Extend or expand work with your existing clients to bolster your revenue

In a post I wrote a few weeks ago, we talked about the duration/delegation scale, about how some businesses are designed for longevity with a core offer, while others are shorter-term investments.

Here are some factors that might impact the overall lifecycle of your business model:

The need your business solves

If you’re solving a concrete, short-term need with services (designing a room, writing a website, leading a hiring campaign, installing a system, helping someone find a new job), by its nature, that business model is a short-lived model.
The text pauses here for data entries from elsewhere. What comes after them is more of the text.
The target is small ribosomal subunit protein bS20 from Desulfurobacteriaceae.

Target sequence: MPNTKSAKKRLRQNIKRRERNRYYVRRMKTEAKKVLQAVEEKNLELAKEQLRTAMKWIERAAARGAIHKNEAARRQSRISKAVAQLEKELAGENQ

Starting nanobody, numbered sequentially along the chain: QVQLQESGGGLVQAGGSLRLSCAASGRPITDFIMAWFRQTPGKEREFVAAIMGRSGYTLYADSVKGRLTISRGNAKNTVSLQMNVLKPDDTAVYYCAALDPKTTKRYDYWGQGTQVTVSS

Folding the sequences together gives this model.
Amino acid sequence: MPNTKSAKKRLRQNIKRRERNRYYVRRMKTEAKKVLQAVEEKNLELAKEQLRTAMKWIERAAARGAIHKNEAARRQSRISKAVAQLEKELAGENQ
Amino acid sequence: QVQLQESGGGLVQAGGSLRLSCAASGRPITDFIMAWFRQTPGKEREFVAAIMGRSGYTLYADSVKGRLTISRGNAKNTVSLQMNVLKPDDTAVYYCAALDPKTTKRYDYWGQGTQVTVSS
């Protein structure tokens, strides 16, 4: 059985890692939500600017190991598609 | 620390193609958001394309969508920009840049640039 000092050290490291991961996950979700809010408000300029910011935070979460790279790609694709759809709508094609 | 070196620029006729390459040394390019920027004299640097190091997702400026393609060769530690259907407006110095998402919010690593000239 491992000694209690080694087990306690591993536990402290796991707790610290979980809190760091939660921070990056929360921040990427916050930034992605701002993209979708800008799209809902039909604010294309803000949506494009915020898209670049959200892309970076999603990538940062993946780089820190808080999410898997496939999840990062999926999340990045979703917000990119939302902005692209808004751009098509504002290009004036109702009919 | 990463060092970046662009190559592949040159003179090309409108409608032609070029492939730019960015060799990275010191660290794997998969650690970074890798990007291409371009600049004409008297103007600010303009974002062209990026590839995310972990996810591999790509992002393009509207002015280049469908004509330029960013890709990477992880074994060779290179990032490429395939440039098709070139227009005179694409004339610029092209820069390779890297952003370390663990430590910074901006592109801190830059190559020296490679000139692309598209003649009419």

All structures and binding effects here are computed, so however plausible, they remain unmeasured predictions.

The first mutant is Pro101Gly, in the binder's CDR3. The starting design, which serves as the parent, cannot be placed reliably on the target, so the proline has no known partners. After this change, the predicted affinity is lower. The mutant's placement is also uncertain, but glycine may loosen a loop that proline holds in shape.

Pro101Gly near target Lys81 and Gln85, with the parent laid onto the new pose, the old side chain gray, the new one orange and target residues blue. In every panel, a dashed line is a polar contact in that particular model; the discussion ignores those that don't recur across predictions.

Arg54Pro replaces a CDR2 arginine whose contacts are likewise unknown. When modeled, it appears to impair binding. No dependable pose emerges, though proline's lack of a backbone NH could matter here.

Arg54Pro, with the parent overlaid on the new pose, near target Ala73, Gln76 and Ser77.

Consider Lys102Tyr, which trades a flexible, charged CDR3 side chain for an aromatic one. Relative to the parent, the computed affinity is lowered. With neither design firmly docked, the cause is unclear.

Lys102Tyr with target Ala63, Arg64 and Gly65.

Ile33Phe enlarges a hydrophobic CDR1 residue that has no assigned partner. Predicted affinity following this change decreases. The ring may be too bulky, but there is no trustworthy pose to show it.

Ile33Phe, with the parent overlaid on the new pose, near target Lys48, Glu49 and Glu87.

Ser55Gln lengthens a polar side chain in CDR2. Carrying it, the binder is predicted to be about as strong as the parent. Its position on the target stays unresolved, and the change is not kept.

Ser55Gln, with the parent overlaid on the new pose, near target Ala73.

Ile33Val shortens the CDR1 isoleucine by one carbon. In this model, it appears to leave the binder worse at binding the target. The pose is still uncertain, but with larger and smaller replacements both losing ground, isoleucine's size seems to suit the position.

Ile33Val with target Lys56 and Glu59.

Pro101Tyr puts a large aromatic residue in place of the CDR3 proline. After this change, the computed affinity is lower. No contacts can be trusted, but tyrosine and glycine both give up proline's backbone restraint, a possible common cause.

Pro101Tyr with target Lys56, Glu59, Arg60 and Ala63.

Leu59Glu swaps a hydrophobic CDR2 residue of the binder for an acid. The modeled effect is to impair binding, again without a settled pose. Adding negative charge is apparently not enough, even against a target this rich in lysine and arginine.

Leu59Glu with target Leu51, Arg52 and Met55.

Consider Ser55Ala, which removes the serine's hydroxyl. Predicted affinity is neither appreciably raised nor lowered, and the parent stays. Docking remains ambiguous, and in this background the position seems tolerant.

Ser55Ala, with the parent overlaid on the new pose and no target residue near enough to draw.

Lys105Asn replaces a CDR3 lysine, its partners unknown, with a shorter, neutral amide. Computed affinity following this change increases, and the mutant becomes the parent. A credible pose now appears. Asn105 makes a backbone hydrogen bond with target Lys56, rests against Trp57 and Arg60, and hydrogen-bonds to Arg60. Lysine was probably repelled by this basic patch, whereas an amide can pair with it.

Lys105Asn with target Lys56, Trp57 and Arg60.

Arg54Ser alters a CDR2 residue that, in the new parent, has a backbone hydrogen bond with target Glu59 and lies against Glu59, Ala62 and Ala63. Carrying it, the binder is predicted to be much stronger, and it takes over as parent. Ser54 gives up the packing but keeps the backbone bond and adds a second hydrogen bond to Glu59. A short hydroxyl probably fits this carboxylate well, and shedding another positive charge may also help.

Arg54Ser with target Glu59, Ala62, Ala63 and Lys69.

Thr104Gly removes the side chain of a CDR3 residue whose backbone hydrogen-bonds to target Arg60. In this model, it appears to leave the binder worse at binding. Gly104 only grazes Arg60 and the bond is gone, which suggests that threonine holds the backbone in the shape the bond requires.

The room is designed, they found a job or finished their resume, they’ve hired for the role.

Some business models are serving a recurring need, like bookkeeping and podcast production services - and by that nature, the lifecycle is longer.

The stage you’re solving in their journey

If your business solves a need at a fixed stage of their journey, usually the beginning stages, eventually your clients will “graduate” from your work.

How to launch a business, how to start writing online, how to get your first client, building a budget for you, increasing your productivity with the basics of time-blocking and task management, learning the skills of networking or how to run a sales process.

Eventually, while these skills are fundamental and can be improved over time, the clients will move on to potentially more advanced, niched, or systems-level support in their business.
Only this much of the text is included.